━━━ TASK INPUT

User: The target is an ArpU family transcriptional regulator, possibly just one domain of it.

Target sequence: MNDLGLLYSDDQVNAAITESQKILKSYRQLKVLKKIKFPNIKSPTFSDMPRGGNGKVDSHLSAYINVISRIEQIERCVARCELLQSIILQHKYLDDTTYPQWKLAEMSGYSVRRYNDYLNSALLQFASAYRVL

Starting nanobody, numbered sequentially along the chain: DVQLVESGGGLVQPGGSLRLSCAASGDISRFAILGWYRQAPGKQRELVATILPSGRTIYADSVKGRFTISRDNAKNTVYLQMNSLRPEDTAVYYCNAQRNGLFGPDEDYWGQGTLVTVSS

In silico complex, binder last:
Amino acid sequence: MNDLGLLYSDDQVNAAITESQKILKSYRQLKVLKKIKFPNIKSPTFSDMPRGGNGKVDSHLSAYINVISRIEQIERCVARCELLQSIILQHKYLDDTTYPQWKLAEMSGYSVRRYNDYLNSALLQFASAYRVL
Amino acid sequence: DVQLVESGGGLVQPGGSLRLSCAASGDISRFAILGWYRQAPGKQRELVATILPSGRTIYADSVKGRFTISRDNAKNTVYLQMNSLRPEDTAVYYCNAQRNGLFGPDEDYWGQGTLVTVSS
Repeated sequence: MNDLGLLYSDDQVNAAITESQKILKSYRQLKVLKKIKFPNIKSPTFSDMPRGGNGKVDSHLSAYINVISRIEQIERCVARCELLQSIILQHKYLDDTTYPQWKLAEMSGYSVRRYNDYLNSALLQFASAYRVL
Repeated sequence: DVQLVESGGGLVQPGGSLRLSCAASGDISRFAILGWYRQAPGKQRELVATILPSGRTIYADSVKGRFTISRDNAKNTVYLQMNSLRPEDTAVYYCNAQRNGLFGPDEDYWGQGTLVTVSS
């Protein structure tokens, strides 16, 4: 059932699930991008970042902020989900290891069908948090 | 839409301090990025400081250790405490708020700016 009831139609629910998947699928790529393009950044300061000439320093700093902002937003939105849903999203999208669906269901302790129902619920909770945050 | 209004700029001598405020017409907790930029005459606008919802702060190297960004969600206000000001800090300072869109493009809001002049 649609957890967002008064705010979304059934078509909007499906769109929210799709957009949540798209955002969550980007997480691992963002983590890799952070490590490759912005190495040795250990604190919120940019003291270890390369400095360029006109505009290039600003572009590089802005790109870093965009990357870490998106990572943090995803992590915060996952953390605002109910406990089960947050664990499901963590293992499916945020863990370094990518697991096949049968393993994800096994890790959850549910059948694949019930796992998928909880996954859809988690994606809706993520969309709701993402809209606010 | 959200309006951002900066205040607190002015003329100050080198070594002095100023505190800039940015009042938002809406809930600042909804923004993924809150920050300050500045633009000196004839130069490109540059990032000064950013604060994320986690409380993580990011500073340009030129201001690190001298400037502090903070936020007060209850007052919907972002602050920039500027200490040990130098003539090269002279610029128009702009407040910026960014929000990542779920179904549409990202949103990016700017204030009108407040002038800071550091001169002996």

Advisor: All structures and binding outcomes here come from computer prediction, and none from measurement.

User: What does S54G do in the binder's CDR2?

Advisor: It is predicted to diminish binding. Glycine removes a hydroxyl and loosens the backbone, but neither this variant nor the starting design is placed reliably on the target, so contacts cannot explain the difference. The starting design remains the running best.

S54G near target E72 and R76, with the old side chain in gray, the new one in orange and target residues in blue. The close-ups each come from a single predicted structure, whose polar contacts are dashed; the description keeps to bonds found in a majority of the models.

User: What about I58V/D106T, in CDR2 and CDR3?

━━━━━━

PROBLEM DESCRIPTION ▸
Reproduce all of the entries verbatim.

SOLUTION TO THIS EXERCISE ▸
User: The target is an ArpU family transcriptional regulator, possibly just one domain of it.

Target sequence: MNDLGLLYSDDQVNAAITESQKILKSYRQLKVLKKIKFPNIKSPTFSDMPRGGNGKVDSHLSAYINVISRIEQIERCVARCELLQSIILQHKYLDDTTYPQWKLAEMSGYSVRRYNDYLNSALLQFASAYRVL

Starting nanobody, numbered sequentially along the chain: DVQLVESGGGLVQPGGSLRLSCAASGDISRFAILGWYRQAPGKQRELVATILPSGRTIYADSVKGRFTISRDNAKNTVYLQMNSLRPEDTAVYYCNAQRNGLFGPDEDYWGQGTLVTVSS

In silico complex, binder last:
Amino acid sequence: MNDLGLLYSDDQVNAAITESQKILKSYRQLKVLKKIKFPNIKSPTFSDMPRGGNGKVDSHLSAYINVISRIEQIERCVARCELLQSIILQHKYLDDTTYPQWKLAEMSGYSVRRYNDYLNSALLQFASAYRVL
Amino acid sequence: DVQLVESGGGLVQPGGSLRLSCAASGDISRFAILGWYRQAPGKQRELVATILPSGRTIYADSVKGRFTISRDNAKNTVYLQMNSLRPEDTAVYYCNAQRNGLFGPDEDYWGQGTLVTVSS
Repeated sequence: MNDLGLLYSDDQVNAAITESQKILKSYRQLKVLKKIKFPNIKSPTFSDMPRGGNGKVDSHLSAYINVISRIEQIERCVARCELLQSIILQHKYLDDTTYPQWKLAEMSGYSVRRYNDYLNSALLQFASAYRVL
Repeated sequence: DVQLVESGGGLVQPGGSLRLSCAASGDISRFAILGWYRQAPGKQRELVATILPSGRTIYADSVKGRFTISRDNAKNTVYLQMNSLRPEDTAVYYCNAQRNGLFGPDEDYWGQGTLVTVSS
């Protein structure tokens, strides 16, 4: 059932699930991008970042902020989900290891069908948090 | 839409301090990025400081250790405490708020700016 009831139609629910998947699928790529393009950044300061000439320093700093902002937003939105849903999203999208669906269901302790129902619920909770945050 | 209004700029001598405020017409907790930029005459606008919802702060190297960004969600206000000001800090300072869109493009809001002049 649609957890967002008064705010979304059934078509909007499906769109929210799709957009949540798209955002969550980007997480691992963002983590890799952070490590490759912005190495040795250990604190919120940019003291270890390369400095360029006109505009290039600003572009590089802005790109870093965009990357870490998106990572943090995803992590915060996952953390605002109910406990089960947050664990499901963590293992499916945020863990370094990518697991096949049968393993994800096994890790959850549910059948694949019930796992998928909880996954859809988690994606809706993520969309709701993402809209606010 | 959200309006951002900066205040607190002015003329100050080198070594002095100023505190800039940015009042938002809406809930600042909804923004993924809150920050300050500045633009000196004839130069490109540059990032000064950013604060994320986690409380993580990011500073340009030129201001690190001298400037502090903070936020007060209850007052919907972002602050920039500027200490040990130098003539090269002279610029128009702009407040910026960014929000990542779920179904549409990202949103990016700017204030009108407040002038800071550091001169002996």

Advisor: All structures and binding outcomes here come from computer prediction, and none from measurement.

User: What does S54G do in the binder's CDR2?

Advisor: It is predicted to diminish binding. Glycine removes a hydroxyl and loosens the backbone, but neither this variant nor the starting design is placed reliably on the target, so contacts cannot explain the difference. The starting design remains the running best.

S54G near target E72 and R76, with the old side chain in gray, the new one in orange and target residues in blue. The close-ups each come from a single predicted structure, whose polar contacts are dashed; the description keeps to bonds found in a majority of the models.

User: What about I58V/D106T, in CDR2 and CDR3?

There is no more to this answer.